Can profitability and religious mission be integrated?

Officials have begun to quantify the fallout from the demise of St. Vincent's Hospital in Manhattan. When New York's last acute care Catholic hospital effectively closes its doors tomorrow, more than 3,500 employees will be out of a job, and more health layoffs throughout the city may be on the horizon, Alan Aviles, president of the Health and Hospitals Corp., which runs the city's public hospitals, told the Wall Street Journal.

Despite optimism from the United Hospital Fund and statements from neighboring hospitals that they will give preference to displaced workers, one nurse told WSJ that many employees, from housekeepers to surgeons, are having difficulty finding work.

State officials said it's possible more healthcare layoffs could come in New York state if the legislature slices Medicaid reimbursement rates. That would especially hit hospitals that care for a large share of the poor, particularly public hospitals, reports the newspaper.

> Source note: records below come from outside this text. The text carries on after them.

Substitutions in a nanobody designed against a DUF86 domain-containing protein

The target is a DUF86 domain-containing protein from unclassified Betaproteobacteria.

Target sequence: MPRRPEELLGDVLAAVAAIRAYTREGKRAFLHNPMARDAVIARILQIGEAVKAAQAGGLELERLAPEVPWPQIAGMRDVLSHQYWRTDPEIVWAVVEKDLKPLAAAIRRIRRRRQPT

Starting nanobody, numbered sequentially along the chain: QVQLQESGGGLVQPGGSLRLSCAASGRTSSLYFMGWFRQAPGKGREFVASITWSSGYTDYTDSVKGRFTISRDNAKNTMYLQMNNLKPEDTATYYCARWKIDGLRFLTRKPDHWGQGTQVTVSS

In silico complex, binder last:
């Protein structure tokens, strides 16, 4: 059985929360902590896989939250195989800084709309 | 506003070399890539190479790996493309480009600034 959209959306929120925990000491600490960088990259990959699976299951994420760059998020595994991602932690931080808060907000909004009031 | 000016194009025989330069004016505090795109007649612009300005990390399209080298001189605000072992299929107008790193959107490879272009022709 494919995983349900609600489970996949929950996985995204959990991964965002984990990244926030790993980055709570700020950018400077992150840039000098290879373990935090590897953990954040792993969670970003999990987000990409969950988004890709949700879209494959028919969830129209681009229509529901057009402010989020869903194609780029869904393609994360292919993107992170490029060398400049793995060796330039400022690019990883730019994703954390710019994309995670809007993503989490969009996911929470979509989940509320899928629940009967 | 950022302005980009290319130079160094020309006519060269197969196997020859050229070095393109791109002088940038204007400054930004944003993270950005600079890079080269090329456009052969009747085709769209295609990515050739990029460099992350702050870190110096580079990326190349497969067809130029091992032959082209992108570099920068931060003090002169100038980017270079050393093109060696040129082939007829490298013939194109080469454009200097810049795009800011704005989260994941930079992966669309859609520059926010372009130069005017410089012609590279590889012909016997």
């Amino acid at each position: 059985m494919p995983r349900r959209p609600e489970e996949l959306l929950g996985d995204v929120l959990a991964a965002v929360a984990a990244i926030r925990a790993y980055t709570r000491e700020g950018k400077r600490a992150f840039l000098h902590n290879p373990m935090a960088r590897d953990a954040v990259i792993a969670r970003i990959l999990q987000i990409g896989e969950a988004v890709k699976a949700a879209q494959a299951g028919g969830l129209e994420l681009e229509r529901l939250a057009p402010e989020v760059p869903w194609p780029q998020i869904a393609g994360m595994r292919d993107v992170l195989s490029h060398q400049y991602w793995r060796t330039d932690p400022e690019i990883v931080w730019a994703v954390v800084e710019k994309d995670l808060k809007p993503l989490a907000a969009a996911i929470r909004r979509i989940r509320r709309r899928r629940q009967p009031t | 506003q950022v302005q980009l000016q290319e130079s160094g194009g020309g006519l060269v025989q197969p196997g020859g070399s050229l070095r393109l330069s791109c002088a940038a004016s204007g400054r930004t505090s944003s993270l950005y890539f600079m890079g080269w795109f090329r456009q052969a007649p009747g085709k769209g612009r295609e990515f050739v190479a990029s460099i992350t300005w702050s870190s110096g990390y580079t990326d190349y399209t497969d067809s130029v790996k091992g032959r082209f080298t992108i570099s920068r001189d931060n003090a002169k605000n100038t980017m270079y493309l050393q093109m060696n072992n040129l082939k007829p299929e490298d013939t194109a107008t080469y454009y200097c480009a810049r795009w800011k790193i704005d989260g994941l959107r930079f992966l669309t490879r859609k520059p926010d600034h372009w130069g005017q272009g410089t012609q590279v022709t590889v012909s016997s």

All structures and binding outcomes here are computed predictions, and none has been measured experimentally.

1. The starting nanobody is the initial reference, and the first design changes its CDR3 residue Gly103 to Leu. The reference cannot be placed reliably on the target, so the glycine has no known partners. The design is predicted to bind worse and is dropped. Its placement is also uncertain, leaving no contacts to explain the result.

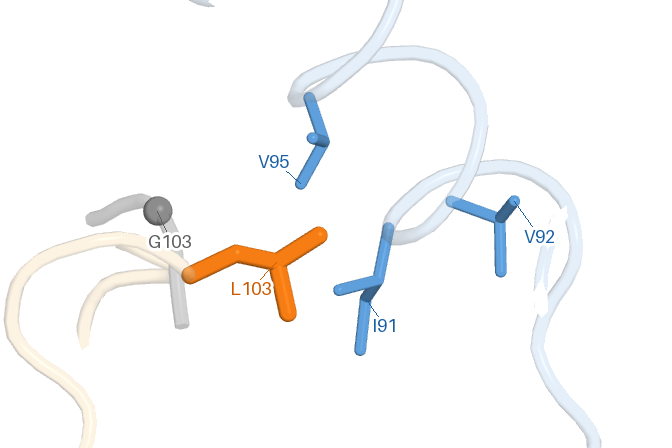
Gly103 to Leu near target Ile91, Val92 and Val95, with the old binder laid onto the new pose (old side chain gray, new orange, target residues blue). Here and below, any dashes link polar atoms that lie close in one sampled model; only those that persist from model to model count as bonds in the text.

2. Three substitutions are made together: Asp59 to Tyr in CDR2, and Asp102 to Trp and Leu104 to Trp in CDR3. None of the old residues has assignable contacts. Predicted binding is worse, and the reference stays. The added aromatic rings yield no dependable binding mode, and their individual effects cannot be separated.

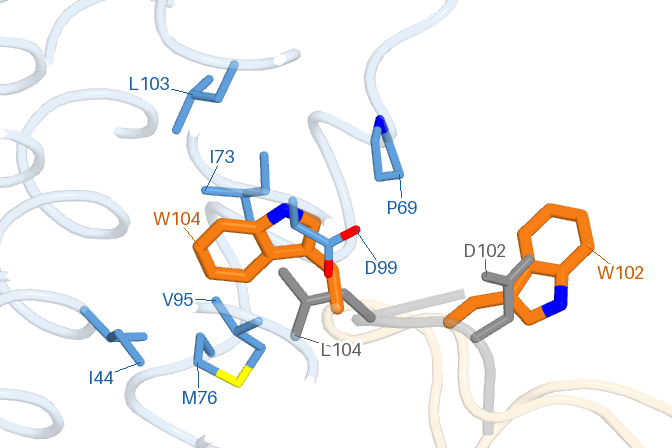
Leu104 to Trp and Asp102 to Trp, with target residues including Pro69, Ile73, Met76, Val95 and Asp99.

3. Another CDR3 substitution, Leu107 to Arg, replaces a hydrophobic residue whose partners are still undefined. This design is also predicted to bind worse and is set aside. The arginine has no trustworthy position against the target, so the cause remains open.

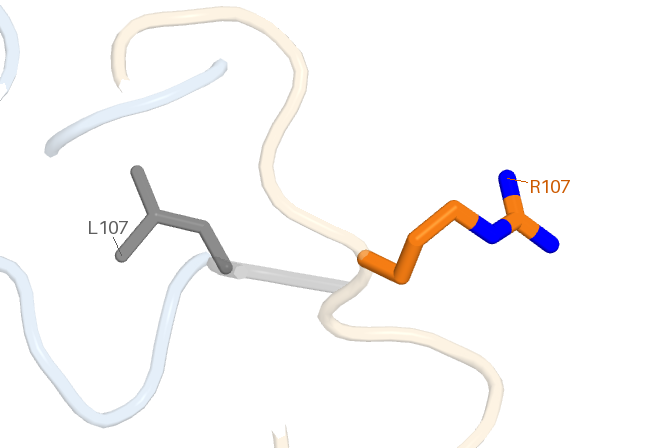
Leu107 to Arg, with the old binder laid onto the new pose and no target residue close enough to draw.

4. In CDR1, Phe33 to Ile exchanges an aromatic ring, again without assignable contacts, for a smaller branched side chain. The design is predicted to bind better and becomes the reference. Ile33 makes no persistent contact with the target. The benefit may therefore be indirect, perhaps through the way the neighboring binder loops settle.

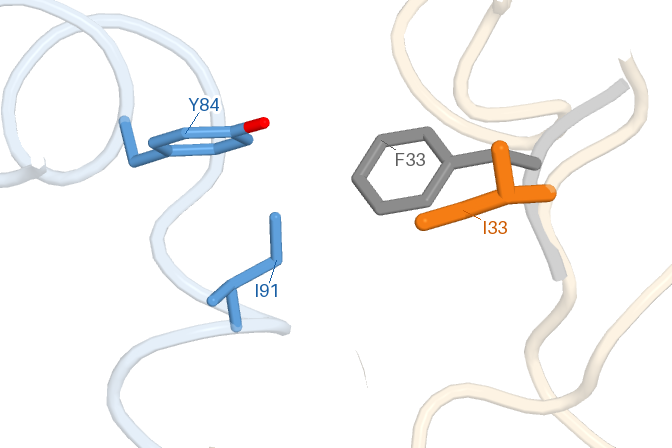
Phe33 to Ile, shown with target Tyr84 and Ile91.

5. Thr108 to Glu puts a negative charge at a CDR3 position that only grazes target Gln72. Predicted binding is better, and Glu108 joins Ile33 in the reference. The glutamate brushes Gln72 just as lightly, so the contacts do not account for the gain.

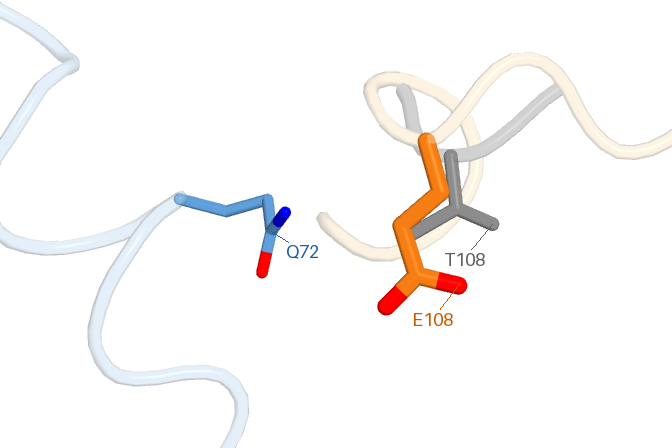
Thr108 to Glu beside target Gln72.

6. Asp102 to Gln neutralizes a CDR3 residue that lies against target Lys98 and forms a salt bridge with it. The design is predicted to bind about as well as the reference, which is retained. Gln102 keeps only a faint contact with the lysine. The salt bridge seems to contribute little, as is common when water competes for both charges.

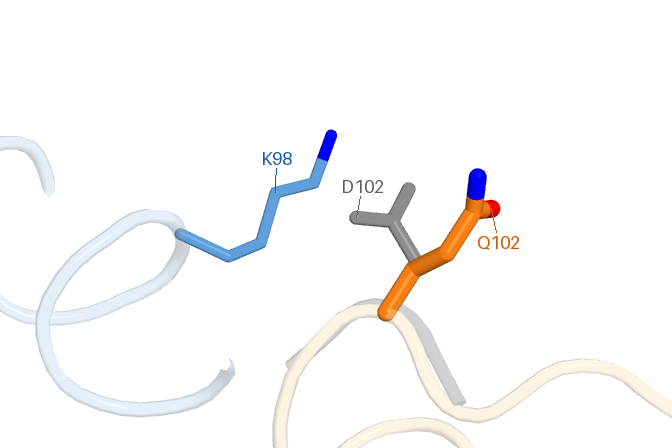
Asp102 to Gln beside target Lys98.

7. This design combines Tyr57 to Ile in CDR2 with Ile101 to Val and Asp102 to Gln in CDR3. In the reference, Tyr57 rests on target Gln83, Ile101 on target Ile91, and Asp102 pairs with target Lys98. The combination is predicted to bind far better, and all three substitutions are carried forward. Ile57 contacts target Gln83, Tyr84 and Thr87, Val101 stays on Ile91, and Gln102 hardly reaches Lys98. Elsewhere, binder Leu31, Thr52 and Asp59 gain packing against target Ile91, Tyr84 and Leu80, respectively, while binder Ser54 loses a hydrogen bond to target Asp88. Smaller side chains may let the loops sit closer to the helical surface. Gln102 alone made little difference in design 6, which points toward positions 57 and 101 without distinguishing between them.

Meanwhile in Boston, six Catholic Caritas Christi hospitals are poised to enter the for-profit sector as part of an $830 million acquisition by Cerberus Capital Management. Although the New York private equity firm has said it has no intentions of altering the hospitals' religious mission and philosophy, the for-profit conversion of Saint Vincent's hospital in Worchester offers insight as to what Catholic care under corporate ownership may look like, reports the Boston Globe. "It also sheds light on a national debate about whether for-profit Catholic healthcare is an oxymoron, or whether profitability and religious mission can be integrated," the Globe states.

After transferring ownership among various for-profit companies for the past 14 years, Saint Vincent has been owned by Vanguard since 2005, and currently boasts a profit margin of four to five percent. And despite outward signs that the hospital's religious identity remains intact, the nurses union, which has clashed repeatedly with hospital management, says Vanguard's relentless focus on profitability has undermined patient care. In 2008, the hospital had 25 serious medical errors or accidents, more than any other in the state, though officials note that hospital safety has improved over the past year.

While some experts insist that profit and healthcare shouldn't mix, John M. Haas, president of the National Catholic Bioethics Center, says a carefully written stewardship agreement could go a long way toward heading off some of the risks. It could, for example, require an annual audit of all medical procedures to make sure the hospital follows the Catholic directives, or spell out that the CEO would lose his job if the hospital did not maintain its level of charitable care.